- O projeto de lei de chips 2.0 da UE ajusta a estratégia central, mudando o foco da política do lado da oferta, que visava atrair a Intel (INTC:US) e a TSMC (2330:TW) para construir fábricas de chips, para impulsionar a demanda local por chips fabricados na Europa.
- A responsável pelos assuntos de tecnologia da UE, Henna Virkkunen, apresentará na quarta-feira a versão atualizada da estratégia de semicondutores, planejando estimular a demanda através da compra de chips de startups locais pelos governos dos Estados membros e simplificar o mecanismo de distribuição de subsídios financeiros europeus.
- As principais empresas da cadeia de suprimentos local da Europa tiveram um desempenho de mercado misto na terça-feira, com as ações da Intel caindo 4,67%, enquanto a TSMC subiu 1,06%, a ASML (ASML:NL) subiu 1,35% e a BE Semiconductor (BESI:NL) subiu 1,19%.

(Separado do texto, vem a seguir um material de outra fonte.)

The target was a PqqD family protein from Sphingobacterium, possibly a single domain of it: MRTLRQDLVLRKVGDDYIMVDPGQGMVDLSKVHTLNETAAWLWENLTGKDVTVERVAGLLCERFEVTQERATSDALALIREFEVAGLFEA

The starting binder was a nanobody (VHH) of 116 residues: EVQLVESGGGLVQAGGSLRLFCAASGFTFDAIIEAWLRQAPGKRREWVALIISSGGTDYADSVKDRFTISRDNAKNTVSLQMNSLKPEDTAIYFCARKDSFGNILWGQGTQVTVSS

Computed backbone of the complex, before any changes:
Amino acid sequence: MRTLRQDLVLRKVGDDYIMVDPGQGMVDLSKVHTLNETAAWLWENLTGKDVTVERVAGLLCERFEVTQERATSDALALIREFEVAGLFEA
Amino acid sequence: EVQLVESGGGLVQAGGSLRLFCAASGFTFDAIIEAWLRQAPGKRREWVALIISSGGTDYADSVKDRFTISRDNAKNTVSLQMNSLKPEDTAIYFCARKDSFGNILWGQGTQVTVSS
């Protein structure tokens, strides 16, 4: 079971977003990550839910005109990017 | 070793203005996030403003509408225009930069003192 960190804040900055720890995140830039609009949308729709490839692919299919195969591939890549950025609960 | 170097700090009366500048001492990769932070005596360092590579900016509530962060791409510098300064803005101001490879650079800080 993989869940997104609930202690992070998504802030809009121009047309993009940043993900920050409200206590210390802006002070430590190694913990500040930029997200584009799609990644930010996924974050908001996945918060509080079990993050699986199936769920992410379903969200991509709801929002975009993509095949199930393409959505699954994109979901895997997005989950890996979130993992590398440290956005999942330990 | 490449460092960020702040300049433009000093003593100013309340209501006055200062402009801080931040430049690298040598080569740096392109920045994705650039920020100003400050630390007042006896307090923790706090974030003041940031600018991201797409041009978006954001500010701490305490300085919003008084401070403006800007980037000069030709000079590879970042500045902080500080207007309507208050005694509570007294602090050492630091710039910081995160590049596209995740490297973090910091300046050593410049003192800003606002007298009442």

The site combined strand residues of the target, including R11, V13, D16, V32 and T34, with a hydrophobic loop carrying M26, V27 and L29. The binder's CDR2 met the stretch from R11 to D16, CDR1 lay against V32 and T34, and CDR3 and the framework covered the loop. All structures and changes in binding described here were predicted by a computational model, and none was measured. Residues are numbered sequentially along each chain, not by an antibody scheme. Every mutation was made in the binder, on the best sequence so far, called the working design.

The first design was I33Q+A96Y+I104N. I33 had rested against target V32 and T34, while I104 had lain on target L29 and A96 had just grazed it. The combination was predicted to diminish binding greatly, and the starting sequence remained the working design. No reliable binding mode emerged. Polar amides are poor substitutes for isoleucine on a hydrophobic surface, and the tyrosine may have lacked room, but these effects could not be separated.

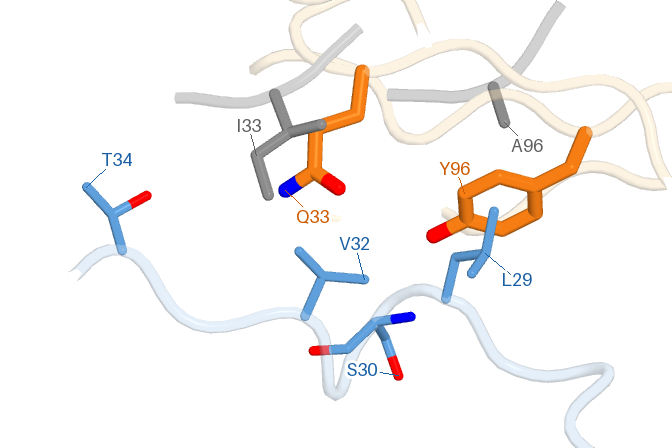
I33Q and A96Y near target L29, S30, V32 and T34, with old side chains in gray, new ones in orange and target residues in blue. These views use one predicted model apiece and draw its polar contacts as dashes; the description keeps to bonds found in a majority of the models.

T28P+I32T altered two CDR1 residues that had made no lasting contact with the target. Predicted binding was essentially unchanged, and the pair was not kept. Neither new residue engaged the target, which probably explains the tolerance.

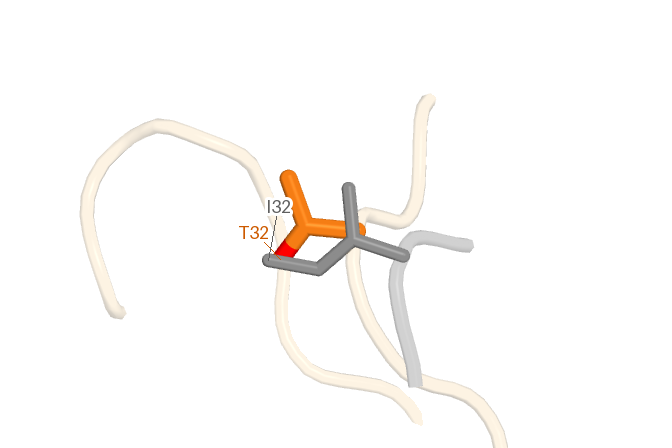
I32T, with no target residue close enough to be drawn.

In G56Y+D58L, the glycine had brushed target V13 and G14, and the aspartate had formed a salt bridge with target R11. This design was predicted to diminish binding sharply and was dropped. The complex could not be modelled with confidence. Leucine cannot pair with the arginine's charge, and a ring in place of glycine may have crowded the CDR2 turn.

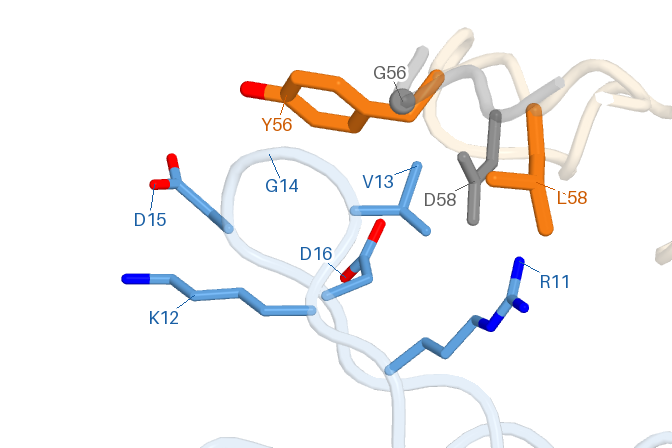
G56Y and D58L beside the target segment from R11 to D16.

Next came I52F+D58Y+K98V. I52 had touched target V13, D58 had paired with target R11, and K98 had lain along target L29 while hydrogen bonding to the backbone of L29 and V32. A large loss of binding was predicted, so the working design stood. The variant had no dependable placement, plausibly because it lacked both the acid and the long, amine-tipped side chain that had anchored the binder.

Fracasso da política de subsídios do lado da oferta leva a correção de estratégia
A primeira versão do projeto de lei de chips da UE, aprovada em 2022, estabeleceu metas ambiciosas, planejando aumentar a participação da Europa na produção global de chips para 20% até 2030. No entanto, essa estratégia, predominantemente do lado da oferta, sofreu reveses recentemente. Em julho do ano passado, a Intel cancelou oficialmente os planos de construir duas grandes fábricas de chips na Alemanha. Embora considerações financeiras tenham sido a razão direta, isso reflete um problema mais profundo de falta de compromisso de compra por parte dos clientes na Europa. Sem um forte ecossistema local de design, depender apenas de subsídios financeiros para atrair fábricas avançadas se torna significativamente mais difícil.
Foco na demanda local para resolver a falta fundamental na cadeia de suprimentos
O projeto de lei de chips 2.0 recentemente divulgado indica que os formuladores de políticas europeus estão reconhecendo as falhas do modelo antigo. A nova estratégia se concentrará em estimular a demanda local por chips avançados. O plano que Virkkunen está prestes a anunciar mostra que as compras públicas serão uma alavanca importante, com os governos sendo incentivados a priorizar a compra de startups locais de chips. Se essa política for efetivamente implementada, poderá fornecer garantias iniciais de pedidos para os designers de chips avançados locais da Europa, aliviando o problema da dificuldade de instalação de fábricas devido à falta de grandes clientes.
Imitando a lei dos EUA para simplificar o processo de aprovação financeira descentralizado
Além da gestão do lado da demanda, a simplificação do mecanismo de subsídios é outro elemento central do novo projeto de lei. Em comparação com a Lei de Chips e Ciência dos EUA de 2022, que mobilizou diretamente US$ 39 bilhões em fundos federais, ofereceu uma isenção fiscal de investimento federal de 25% e foi complementada por apoio adicional dos estados, o plano anterior da Europa de 43 bilhões de euros enfrentou problemas de fragmentação do fundo. As fontes de financiamento incluíam outros projetos da UE e dependiam fortemente de subsídios dos próprios Estados membros, além de exigir uma avaliação prolongada pela Comissão Europeia. Se a reforma conseguir simplificar efetivamente as restrições políticas de Bruxelas e o processo de revisão múltipla, a eficiência de decisão da Europa ao atrair investimentos de gigantes internacionais de semicondutores poderá melhorar marginalmente.
Embora a Europa careça de capacidade avançada, ainda controla etapas críticas de equipamentos
Apesar dos desafios enfrentados pelos políticos europeus em atrair fábricas avançadas e estimular a inovação empresarial, a Europa não está sem trunfos na corrida global de inteligência artificial e semicondutores. A ASML, a empresa de tecnologia mais valiosa da Europa, quase monopoliza o mercado global de equipamentos de litografia essenciais para a fabricação de chips avançados. Além disso, a BE Semiconductor e a ASM International têm papéis importantes nos campos de embalagem avançada e equipamentos de fabricação críticos, a Infineon (IFX:DE) lidera em semicondutores de potência necessários para controle de energia em data centers, e a Soitec (SOI:FR) mantém uma participação crucial no fornecimento de materiais básicos. Isso significa que, mesmo que o novo projeto de lei não atinja as expectativas na criação de demanda local, a Europa ainda pode manter uma capacidade estratégica de defesa importante em meio a riscos macroeconômicos, graças ao seu controle absoluto sobre etapas críticas da cadeia de suprimentos global de semicondutores.